I’m relatively new to mindfulness, the ethic that encourages us to stop and live in the moment. In many ways, I’m a great candidate for it: my mind races a mile a minute, I have a pretty high-stress career, and I’m a lot of people’s spiritual leader. As a rabbi, I’m interested in mindfulness from a spiritual perspective: the ways that it is known to slow us down, to increase gratefulness, to encourage generosity. As a stressed out person, I’m interested in its ability to reduce stress and help us lead happier lives.

One of the most powerful teachings of the mindfulness ethic is that we have the ability to focus on minds on the present – on living in the moment – and that we often go through life doing just the opposite. Dr. Jon Kabat-Zinn, creator of Mindfulness-Based Stress Reduction writes:

If you start paying attention to where your mind is from moment to moment throughout the day…chances are you will find that considerable amounts of your time and energy are expended on clinging to memories, being absorbed in reverie, and regretting things that have already happened and are over. And you will probably find that as much or more energy is expended in anticipating, planning, worrying, and fantasizing about the future and what you want to happen or don’t want to happen. (Full Catastrophe Living p. 10)

There is something to be said for planning and analyzing. We grow as human beings when we learn from our past mistakes; and we accomplish our best when we make plans and implement them. But when we spend all our lives in the past and the future, we fail to live in the present, and we lose out on the opportunity to notice, appreciate, and enjoy what is going on in any given moment.

When I was playing lizard photographer, my mind was focused on anything but the moment – on finding the perfect angle, on the response I might get on Facebook, on the fabulously successful photography career that would be launched with this single photo. And my eyes weren’t focused on the lizard either, but rather on a screen in front of it. I was experiencing the world through a pixelated filter.

When I realized this, I did something that was at once challenging and liberating. I turned off my phone, put it in my pocket, and looked at the lizard. Just looked. I watched the way it moved; how its tiny stomach moved in and out as it breathed; the different colours of green that intermingled on its back.

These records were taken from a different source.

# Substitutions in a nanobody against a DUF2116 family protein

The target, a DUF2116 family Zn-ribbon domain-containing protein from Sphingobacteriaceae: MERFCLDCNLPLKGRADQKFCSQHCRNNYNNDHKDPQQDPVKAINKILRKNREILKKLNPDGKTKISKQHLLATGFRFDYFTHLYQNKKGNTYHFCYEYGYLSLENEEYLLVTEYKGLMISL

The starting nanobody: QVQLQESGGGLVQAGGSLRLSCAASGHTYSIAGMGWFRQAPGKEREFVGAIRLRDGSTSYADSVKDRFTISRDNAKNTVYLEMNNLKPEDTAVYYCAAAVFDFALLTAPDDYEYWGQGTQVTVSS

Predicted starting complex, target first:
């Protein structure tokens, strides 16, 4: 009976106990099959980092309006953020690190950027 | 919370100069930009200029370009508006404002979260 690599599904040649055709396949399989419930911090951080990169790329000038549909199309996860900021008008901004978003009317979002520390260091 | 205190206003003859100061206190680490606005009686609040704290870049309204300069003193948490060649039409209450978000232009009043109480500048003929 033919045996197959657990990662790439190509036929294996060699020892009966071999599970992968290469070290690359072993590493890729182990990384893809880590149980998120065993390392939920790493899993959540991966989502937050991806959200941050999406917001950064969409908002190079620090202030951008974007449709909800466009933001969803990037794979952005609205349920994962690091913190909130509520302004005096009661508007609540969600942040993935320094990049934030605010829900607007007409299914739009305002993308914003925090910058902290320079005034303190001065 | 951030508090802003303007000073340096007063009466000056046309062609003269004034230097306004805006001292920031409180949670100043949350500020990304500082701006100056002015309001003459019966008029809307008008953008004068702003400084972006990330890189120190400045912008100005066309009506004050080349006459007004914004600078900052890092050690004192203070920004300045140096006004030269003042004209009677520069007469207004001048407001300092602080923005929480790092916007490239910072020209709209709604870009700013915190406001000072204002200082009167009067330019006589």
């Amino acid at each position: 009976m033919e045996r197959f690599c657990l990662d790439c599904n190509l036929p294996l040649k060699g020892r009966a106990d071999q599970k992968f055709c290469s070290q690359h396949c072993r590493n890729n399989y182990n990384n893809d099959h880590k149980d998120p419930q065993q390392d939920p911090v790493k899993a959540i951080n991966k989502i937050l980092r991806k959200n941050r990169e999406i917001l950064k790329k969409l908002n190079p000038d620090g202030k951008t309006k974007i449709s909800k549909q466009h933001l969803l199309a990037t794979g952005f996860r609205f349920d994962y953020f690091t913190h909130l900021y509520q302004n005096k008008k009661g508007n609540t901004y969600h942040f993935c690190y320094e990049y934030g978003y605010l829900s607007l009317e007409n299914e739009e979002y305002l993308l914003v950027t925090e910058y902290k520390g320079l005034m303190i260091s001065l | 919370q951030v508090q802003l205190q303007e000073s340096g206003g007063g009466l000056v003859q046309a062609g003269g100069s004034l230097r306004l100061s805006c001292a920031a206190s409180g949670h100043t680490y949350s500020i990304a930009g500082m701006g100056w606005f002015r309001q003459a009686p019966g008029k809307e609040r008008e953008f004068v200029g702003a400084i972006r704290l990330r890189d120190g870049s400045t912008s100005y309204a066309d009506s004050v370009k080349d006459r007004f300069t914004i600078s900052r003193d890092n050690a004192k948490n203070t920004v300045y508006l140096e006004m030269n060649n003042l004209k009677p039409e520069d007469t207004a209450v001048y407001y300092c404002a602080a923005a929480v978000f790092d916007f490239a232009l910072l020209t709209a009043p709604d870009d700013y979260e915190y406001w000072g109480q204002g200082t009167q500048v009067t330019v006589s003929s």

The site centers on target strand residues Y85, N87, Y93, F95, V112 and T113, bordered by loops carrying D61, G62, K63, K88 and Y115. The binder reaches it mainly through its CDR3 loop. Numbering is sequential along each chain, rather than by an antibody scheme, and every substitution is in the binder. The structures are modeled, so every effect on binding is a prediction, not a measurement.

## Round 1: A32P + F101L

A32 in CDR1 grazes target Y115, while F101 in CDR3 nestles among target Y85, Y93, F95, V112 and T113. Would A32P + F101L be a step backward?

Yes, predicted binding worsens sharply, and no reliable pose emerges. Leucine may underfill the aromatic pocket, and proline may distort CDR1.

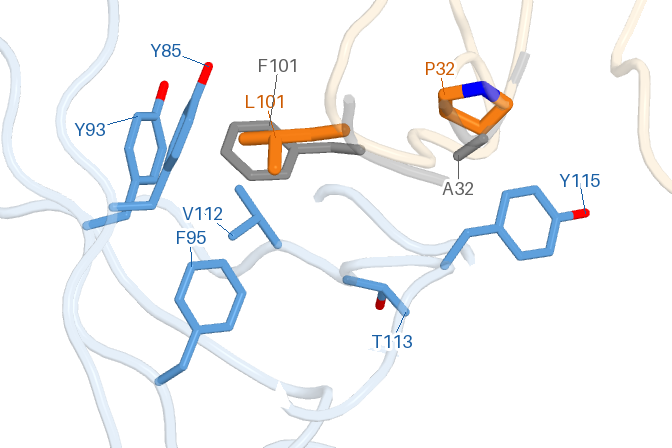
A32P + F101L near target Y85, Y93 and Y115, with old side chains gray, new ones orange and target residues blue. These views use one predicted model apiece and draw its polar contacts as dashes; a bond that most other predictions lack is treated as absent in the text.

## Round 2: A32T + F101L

I suppose my reptile photography career will just have to be shelved for later. (Well…there was one decent picture.) In the meantime, I came away feeling better, knowing that for just a few minutes, I had lived in the real world. I had focused on, and appreciated, what was in front of me.

4 thoughts on “The Mindfulness Lizard

  1. thanks for the reminder. I have been catching myself thinking a lot lately of ways I can recapture the special times of my life rather than creating ones; remembering how a whole day would go by without stopping to check what time I had to be ready for what was next, or having my phone in hand ready in case something “else” were to happen. Wonderful things happen every day, and I would like to stop missing them while I wait for something else.

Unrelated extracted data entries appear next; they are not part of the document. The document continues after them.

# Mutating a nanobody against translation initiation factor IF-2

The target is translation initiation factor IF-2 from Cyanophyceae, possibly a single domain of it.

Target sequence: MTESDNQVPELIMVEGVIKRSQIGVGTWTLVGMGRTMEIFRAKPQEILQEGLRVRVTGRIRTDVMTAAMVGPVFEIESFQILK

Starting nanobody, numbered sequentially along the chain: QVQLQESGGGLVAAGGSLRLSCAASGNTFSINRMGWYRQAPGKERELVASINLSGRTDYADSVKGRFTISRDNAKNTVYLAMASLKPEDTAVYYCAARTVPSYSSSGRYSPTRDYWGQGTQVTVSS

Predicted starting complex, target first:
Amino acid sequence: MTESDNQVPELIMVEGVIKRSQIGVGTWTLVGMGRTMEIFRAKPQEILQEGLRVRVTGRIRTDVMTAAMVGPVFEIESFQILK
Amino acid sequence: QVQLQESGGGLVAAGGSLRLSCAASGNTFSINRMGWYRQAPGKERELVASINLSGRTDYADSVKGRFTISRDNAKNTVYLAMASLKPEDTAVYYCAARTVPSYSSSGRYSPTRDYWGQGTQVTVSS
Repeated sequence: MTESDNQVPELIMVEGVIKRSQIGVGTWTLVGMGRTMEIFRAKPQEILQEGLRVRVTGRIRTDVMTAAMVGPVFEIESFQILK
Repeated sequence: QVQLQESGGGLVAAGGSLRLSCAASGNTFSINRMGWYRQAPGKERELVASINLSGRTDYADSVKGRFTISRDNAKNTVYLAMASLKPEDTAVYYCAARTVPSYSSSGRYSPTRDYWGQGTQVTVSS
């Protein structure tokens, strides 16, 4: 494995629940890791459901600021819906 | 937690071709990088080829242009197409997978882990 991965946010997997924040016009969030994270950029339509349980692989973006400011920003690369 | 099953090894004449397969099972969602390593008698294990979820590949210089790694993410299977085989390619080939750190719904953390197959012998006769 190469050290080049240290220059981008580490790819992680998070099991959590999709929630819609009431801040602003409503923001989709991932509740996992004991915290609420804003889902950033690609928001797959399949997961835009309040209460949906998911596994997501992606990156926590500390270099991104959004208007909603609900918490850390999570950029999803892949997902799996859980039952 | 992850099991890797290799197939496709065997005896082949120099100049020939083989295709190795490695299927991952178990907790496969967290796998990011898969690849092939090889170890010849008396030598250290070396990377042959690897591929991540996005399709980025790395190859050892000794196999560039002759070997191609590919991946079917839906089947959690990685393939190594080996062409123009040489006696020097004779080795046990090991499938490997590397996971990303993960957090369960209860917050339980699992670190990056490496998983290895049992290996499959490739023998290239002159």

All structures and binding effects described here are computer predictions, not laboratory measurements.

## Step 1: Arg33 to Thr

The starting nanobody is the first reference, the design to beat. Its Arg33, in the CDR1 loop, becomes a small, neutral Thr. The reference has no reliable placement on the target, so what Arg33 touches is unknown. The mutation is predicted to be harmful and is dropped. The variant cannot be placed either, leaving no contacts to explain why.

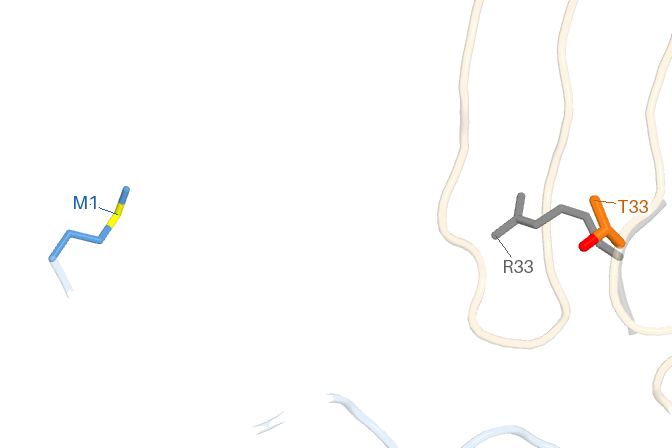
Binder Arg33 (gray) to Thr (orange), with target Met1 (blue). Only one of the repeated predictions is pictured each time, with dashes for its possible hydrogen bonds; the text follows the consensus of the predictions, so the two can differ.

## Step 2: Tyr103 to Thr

  2. Great post! It’s so easy to fall trap to viewing reality through a camera screen rather than being in the moment.

    Sometimes you’ve just got to look at the lizard 🦎

  3. Micah,
    Thank you for this piece.
    I didn’t realize your parents live in NoLa.
    We are just up the road in Old Metairie.
    Let me know next time you’re in town, and I’ll join you on a nature walk.

  4. Thanks Micah. I had a similar experience yesterday. While kayaking off the coast of Vancouver Island I made a choice to put my camera gear away and to experience the immense beauty unfolding before me. To look at it all, the shadow the light, and the path of the eagle. I still took plenty of pictures but they were with my minds eye and saved in the hard drive of my soul.